President Donald Trump’s campaign spread three videos on social networks about his Democratic rival. In one the former vice president appears asleep, in another “hidden” -and alone- in a basement and in a third it is stated: “you will not be safe” in Joe Biden’s United States.
They were all labeled as fake content or manipulated by large social networks and fact-checkers.
While negative campaigns have been common in American politics, the use of digitally altered images by Trump teams and other candidates in 2020 worries the tech giants.
Twitter has cracked down on removing or tagging several of the president’s posts.
Facebook, citing the risk of civil unrest, announced Thursday that would not allow new political ads on his platform in the last week of the November 3 presidential race.
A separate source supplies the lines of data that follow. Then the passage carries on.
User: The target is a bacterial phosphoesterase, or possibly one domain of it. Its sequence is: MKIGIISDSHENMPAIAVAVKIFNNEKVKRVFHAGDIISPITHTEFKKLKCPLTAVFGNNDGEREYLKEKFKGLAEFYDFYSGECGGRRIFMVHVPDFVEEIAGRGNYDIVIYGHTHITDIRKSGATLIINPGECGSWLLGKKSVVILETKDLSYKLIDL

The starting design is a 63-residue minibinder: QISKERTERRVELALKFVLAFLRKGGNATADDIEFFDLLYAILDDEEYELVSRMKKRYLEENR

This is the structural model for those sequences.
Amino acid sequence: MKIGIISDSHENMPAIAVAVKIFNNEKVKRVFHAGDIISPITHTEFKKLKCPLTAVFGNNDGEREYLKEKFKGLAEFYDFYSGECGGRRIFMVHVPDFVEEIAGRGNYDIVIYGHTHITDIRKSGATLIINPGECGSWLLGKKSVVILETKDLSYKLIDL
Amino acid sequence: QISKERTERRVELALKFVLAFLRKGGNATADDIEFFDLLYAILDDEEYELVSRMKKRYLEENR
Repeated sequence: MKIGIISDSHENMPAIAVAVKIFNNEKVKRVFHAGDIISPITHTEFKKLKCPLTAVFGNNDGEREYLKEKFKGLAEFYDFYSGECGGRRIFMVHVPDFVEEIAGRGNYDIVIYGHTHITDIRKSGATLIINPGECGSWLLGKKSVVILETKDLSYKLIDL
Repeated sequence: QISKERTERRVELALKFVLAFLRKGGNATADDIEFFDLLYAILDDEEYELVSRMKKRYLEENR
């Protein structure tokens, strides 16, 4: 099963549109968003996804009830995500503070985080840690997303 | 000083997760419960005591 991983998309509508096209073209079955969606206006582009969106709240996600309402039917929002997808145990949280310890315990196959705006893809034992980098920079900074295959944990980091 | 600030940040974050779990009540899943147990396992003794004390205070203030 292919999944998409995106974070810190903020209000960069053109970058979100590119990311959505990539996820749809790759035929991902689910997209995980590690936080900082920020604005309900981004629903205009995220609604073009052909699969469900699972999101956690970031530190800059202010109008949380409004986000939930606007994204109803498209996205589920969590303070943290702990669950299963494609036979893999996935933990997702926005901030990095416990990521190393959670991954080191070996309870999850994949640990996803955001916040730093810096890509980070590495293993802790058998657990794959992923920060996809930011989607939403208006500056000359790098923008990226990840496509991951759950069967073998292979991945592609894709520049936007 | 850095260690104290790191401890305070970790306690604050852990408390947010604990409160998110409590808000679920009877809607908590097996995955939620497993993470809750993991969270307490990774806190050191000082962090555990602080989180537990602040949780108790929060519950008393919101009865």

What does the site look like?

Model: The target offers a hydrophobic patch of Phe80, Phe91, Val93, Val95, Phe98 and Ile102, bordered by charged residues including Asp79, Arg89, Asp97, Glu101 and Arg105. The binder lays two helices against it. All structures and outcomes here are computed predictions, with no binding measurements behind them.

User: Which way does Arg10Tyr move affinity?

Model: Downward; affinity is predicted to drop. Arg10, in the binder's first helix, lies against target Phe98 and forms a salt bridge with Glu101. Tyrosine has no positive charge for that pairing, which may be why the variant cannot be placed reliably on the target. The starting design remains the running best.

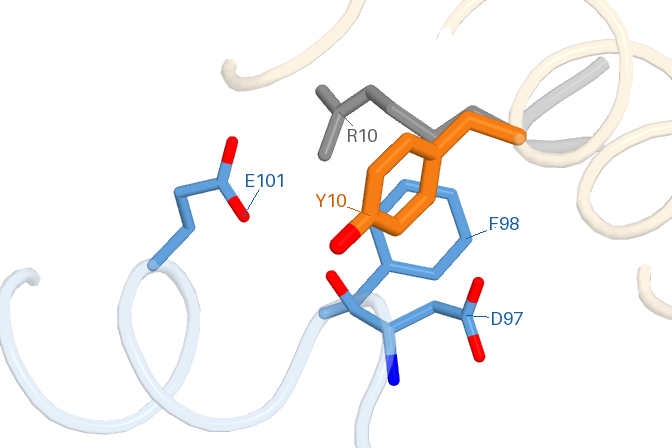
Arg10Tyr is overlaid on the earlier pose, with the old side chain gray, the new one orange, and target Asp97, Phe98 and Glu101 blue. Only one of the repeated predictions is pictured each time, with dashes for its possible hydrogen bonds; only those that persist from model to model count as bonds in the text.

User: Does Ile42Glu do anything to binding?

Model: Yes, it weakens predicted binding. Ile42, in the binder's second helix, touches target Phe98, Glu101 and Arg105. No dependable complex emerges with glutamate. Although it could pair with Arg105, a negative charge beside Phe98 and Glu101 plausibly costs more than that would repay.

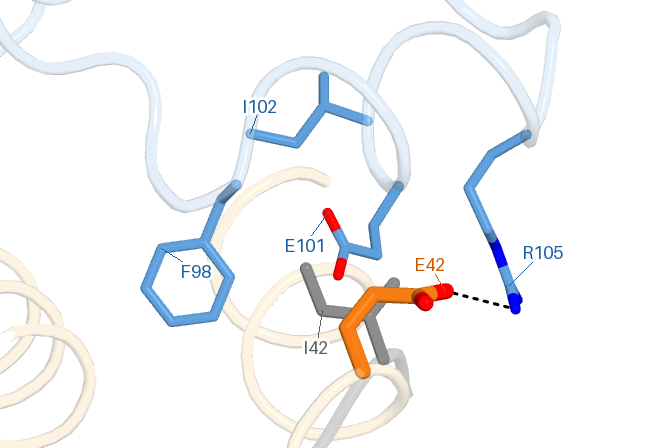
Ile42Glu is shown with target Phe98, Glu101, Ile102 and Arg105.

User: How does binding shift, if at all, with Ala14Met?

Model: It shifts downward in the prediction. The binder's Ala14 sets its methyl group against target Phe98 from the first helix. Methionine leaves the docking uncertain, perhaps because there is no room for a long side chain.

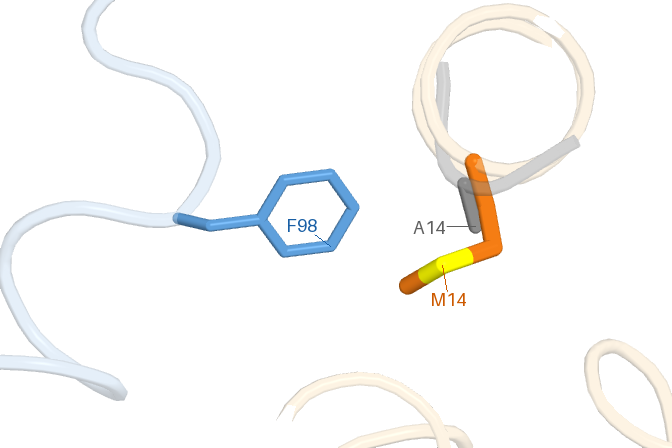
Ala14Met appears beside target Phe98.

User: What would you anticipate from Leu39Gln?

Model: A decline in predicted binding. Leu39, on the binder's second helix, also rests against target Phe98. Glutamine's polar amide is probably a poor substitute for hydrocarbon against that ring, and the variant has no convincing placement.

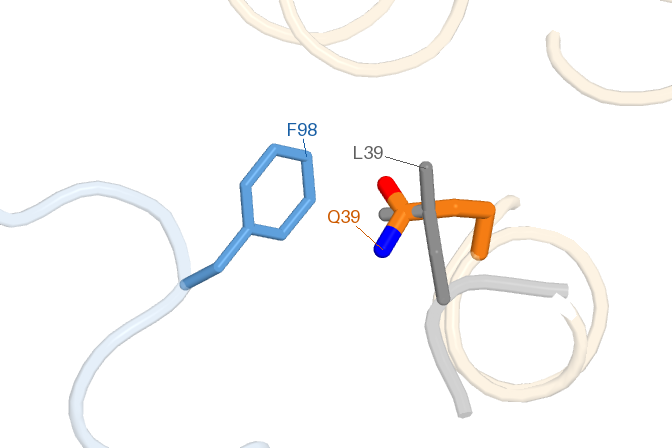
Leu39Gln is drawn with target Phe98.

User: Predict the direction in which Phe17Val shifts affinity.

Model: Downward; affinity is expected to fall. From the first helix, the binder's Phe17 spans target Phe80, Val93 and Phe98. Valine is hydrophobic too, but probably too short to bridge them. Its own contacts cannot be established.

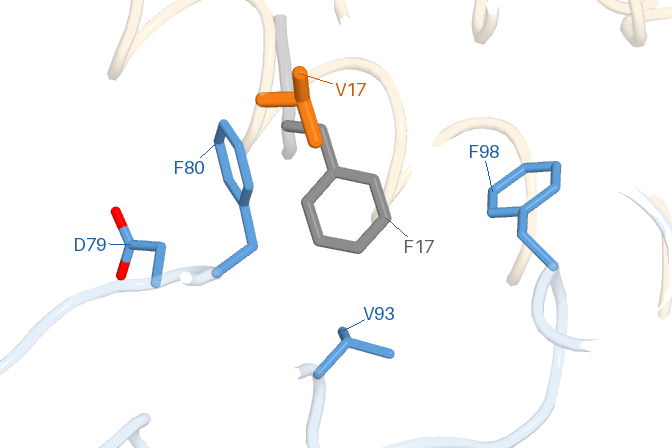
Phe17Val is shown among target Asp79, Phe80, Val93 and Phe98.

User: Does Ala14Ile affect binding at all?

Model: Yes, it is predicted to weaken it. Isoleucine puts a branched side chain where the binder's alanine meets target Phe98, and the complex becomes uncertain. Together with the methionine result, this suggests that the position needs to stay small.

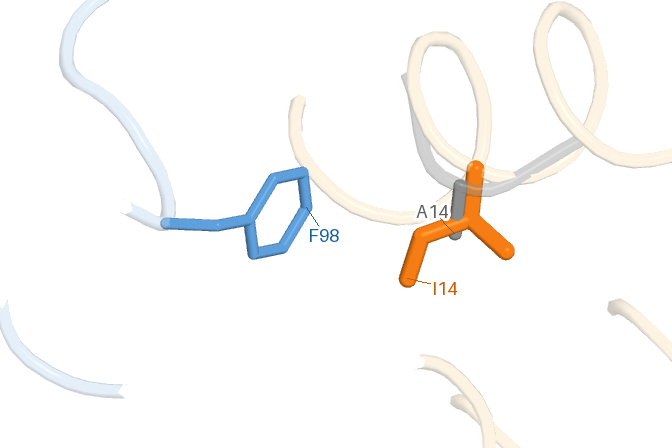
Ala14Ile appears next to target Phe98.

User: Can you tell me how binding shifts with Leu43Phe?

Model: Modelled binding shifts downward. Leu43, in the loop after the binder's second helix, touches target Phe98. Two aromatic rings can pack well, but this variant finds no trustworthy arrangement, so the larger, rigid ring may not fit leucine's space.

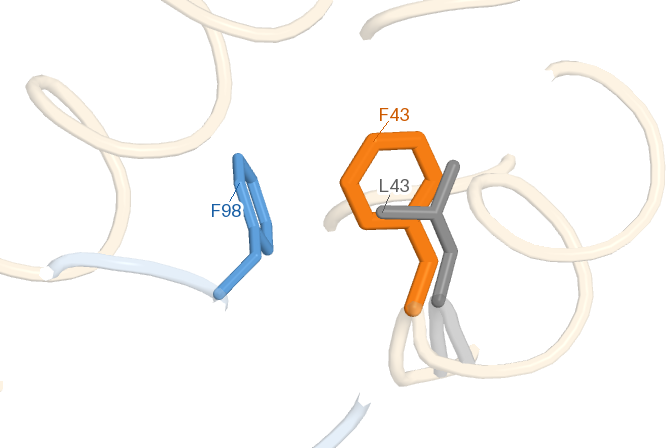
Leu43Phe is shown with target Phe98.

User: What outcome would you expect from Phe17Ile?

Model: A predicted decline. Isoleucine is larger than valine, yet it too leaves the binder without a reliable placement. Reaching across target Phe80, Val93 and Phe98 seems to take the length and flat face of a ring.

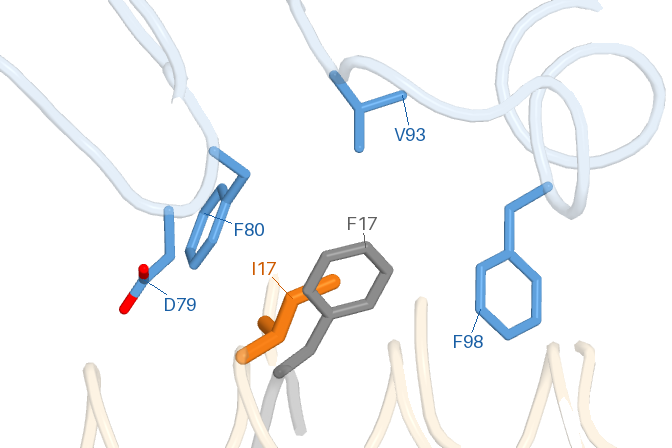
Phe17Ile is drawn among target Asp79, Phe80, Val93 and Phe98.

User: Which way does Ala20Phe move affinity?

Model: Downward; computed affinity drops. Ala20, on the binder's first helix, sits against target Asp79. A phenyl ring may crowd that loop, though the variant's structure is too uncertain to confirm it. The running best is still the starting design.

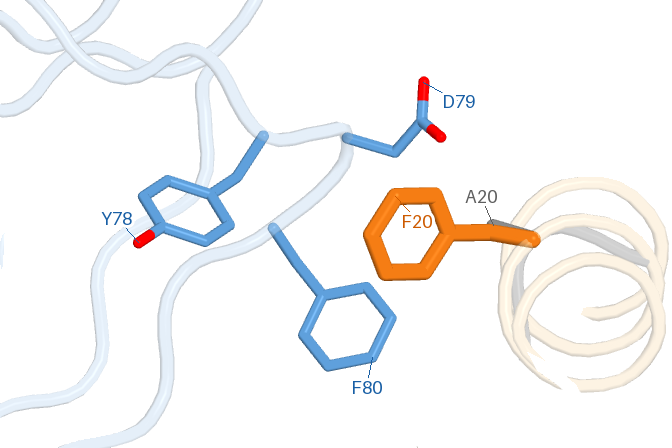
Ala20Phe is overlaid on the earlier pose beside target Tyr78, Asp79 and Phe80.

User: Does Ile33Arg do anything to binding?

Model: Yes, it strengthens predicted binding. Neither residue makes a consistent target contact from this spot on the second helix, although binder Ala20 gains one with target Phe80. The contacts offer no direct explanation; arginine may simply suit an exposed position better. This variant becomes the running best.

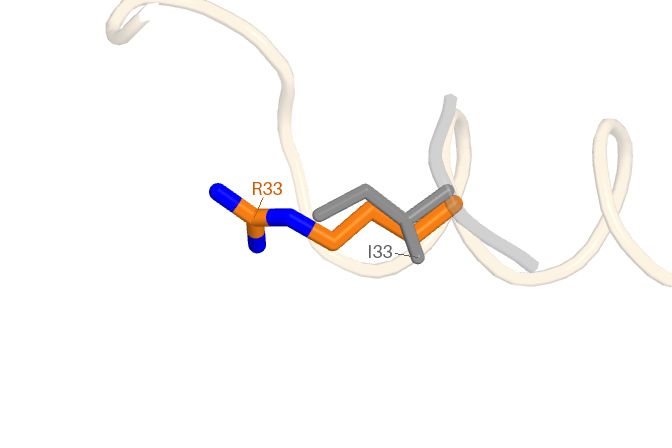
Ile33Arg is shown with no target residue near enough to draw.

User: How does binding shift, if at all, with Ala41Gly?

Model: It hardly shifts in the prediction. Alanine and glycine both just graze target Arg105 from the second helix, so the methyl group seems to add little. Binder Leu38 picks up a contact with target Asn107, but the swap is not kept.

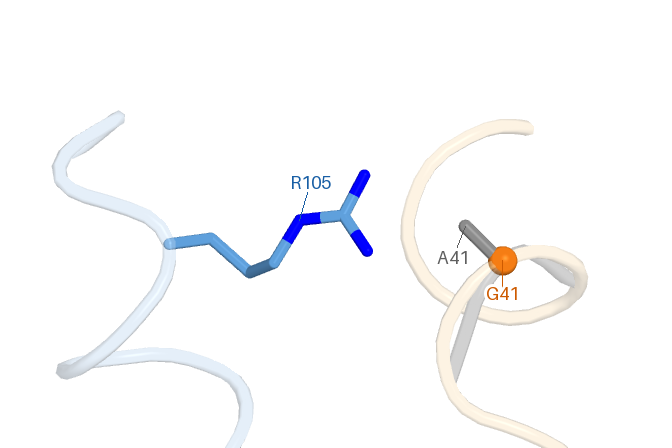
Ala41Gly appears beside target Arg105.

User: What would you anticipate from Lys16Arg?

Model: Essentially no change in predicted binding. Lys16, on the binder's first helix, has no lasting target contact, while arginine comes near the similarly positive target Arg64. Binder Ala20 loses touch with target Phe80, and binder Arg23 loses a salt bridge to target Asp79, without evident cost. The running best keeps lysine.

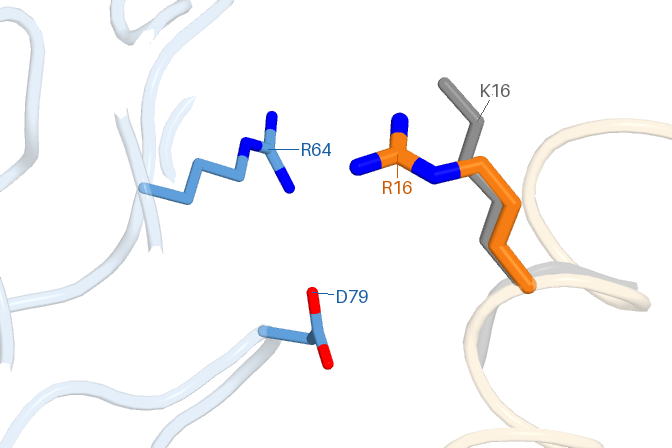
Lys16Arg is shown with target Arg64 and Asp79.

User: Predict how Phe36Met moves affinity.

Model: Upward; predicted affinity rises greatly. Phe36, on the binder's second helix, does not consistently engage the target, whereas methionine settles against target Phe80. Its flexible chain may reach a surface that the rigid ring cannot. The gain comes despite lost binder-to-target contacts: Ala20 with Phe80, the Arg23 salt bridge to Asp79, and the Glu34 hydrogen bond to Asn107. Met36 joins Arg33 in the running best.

Questions remain as to whether those messages, almost impossible to stop once they go viral, are influencing voters, but a line has already been crossed.
“There is a long tradition of opposing politicians presenting the words or beliefs of their opponents in an edited way, no? That’s part of the policy, “Ethan Porter, assistant professor of media and public affairs at George Washington University, told AFP.
“On the other hand, Trump supporters are in part waging a campaign completely separate from reality, in ways that have little or no precedent in American political history,” he remarks.
Biden’s campaign has not yet received the same type of censorship than Trump’s.
Can the will to manipulate political ads and videos so blatantly produce results?
The Real Clear Politics poll average barely changed after the Republican convention, where Trump stepped up his attacks on Biden, who is seven points ahead of the president in polls nationwide.
But the so-called “hinge states”, where the fate of matches is almost never predictable, they remain a mystery.
“Most of the manipulated information has been used by the Trump campaign to try to have more ‘seemingly tangible proof’ of the claims they make, because they don’t have real proof, “says Shannon McGregor, assistant professor at the University of Carolina Hussman School of Journalism and Media. North Chapel Hill.
A method similar to that used in 2016, but technology has made the manipulations are now easier and more sophisticated.
The Trump campaign accused tech companies of using double standards over Biden’s videos.
“The Liberal Coastal Elites of Silicon Valley they are blatantly one-sided when it comes to defining the manipulated media, “press undersecretary Samantha Zager told AFP.